Riempimento Solchi: solchi naso-genieni (dell’ala del naso o dell’angolo della bocca), pieghe di tristezza (dell’angolo della bocca, del mento), solchi labio-genieni.

Riempimento Rughe e Rughette: attorno la bocca.

Si distinguono due categorie di prodotti :

I prodotti biodegradabili: si riassorbono progressivamente e completamente;

a questa categoria appartiene l’Acido Ialuronico (Surgiderm, Restylane, Perlane, Juvéderm), il prodotto più utilizzato e da me preferito, non allergenico e totalmente riassorbibile nell’arco di 8 mesi/un anno.

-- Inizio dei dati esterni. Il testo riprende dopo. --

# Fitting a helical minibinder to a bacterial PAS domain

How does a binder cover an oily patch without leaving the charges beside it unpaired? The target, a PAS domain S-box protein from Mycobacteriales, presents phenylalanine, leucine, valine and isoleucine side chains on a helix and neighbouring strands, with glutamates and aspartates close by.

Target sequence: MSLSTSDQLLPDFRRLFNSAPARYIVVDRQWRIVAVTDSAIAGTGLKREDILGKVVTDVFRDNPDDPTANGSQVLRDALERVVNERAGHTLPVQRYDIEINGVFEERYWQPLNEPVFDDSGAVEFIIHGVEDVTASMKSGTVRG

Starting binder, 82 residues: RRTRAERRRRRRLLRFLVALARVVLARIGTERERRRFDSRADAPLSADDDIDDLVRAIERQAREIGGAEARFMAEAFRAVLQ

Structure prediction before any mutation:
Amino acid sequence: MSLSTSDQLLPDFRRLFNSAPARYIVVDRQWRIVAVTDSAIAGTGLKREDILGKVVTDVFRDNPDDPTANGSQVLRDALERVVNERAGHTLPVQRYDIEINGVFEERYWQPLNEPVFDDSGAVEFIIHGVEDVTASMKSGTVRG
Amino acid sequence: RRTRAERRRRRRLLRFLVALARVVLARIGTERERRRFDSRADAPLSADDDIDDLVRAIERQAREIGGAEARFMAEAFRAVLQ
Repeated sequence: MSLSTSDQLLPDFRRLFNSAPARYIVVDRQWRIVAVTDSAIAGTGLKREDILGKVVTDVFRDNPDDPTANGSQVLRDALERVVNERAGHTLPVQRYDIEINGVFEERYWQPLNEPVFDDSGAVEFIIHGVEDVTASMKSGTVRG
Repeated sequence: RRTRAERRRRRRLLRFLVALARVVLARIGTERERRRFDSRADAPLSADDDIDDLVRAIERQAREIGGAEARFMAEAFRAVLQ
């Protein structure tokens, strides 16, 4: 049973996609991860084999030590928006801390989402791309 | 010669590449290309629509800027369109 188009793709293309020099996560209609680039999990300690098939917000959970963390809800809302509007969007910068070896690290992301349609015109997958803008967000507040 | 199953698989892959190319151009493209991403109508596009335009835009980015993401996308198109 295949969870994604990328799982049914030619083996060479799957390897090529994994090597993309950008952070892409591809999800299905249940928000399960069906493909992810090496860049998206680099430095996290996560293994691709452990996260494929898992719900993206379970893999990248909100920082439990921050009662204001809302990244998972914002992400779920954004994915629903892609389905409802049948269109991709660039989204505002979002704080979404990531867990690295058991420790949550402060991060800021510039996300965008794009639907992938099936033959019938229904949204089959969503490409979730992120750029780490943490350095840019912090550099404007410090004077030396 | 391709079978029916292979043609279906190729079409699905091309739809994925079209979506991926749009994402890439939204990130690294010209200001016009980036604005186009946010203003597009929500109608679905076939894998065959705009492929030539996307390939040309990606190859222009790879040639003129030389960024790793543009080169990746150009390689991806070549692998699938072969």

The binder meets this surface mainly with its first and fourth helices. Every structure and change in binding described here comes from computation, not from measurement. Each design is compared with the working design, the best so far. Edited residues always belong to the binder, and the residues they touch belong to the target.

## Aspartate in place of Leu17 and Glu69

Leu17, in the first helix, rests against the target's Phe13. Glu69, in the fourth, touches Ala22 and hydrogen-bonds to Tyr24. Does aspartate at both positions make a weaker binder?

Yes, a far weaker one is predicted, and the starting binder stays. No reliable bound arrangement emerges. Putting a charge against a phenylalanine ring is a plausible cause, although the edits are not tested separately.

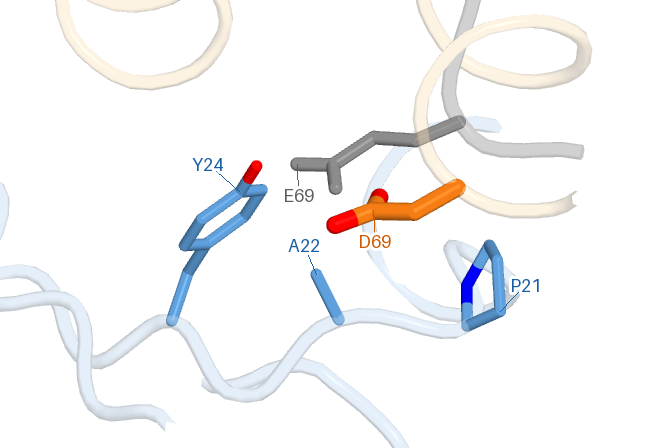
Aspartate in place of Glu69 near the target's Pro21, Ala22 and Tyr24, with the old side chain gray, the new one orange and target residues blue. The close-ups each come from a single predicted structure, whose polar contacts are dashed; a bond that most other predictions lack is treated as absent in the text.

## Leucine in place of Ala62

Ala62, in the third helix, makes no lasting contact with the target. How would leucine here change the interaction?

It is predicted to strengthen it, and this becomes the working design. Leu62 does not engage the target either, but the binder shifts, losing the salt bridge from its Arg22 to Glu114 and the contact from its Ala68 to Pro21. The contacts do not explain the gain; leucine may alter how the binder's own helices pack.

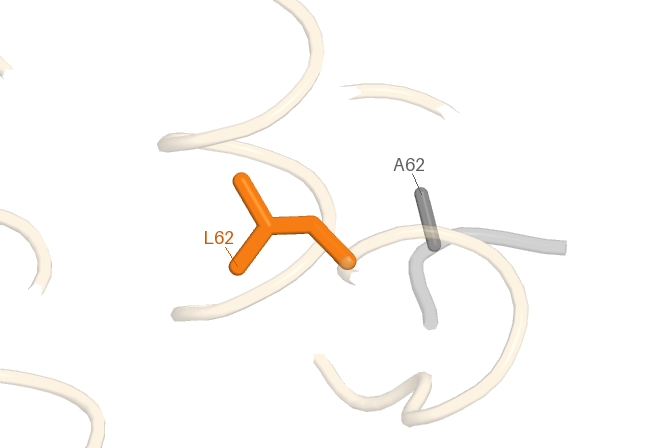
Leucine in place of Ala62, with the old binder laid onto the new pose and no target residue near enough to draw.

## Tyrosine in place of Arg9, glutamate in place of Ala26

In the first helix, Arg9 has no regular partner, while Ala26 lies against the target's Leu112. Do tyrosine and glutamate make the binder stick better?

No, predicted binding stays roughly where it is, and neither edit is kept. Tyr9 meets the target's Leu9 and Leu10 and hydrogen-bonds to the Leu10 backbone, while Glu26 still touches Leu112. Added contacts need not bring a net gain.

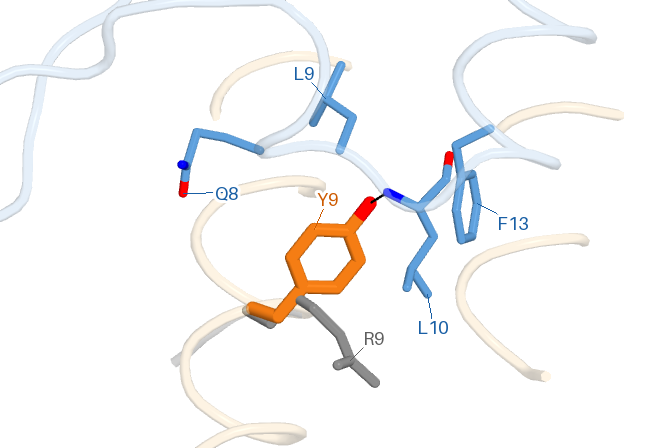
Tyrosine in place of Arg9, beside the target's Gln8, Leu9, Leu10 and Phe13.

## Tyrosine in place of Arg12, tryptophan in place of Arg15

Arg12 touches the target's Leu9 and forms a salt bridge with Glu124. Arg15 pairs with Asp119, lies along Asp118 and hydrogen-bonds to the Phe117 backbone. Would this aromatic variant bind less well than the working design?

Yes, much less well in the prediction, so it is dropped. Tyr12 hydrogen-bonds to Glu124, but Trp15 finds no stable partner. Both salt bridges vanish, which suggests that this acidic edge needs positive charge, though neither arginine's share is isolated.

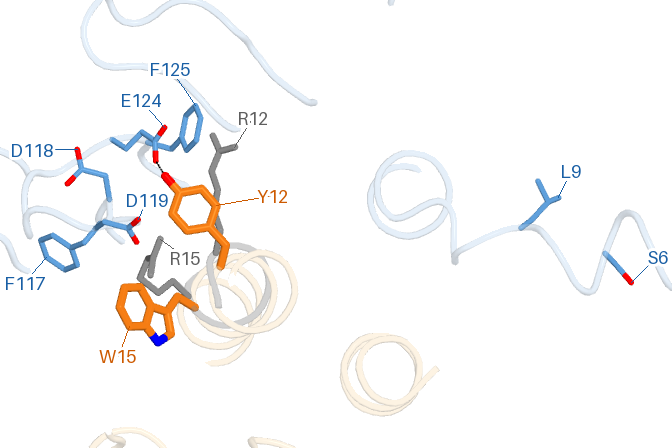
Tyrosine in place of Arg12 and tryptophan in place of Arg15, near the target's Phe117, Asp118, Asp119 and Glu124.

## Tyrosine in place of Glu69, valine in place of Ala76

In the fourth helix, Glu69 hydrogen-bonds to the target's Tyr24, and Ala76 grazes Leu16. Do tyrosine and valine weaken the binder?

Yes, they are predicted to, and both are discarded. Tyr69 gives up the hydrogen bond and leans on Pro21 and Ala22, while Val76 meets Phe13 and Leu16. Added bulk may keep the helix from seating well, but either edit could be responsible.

I prodotti non biodegradabili: persistono in situ per molti anni o indefinitamente. Ne sconsiglio categoricamente l’uso, in ragione della imprevedibilità degli effetti secondari.

TRATTAMENTO:Consiste nell’iniettare il prodotto fluido sotto lo spessore della pelle e della mucosa labiale o nello spazio sottocutaneo, al fine di creare un volume di riempimento o aumento.

TIPO D’ANESTESIA:Essendo la regione delle labbra e del contorno bocca sensibile, è sempre consigliabile effettuare una anestesia locale, mediante pomata (Crema Emla) o mediante l’iniezione di un prodotto anestetizzante che permette d’assicurare un’insensibilità totale della zona da trattare.

DURATA DELLA SEDUTA:20/30 minuti, in funzione del numero di zone da trattare e dell’ampiezza dei miglioramenti da apportare.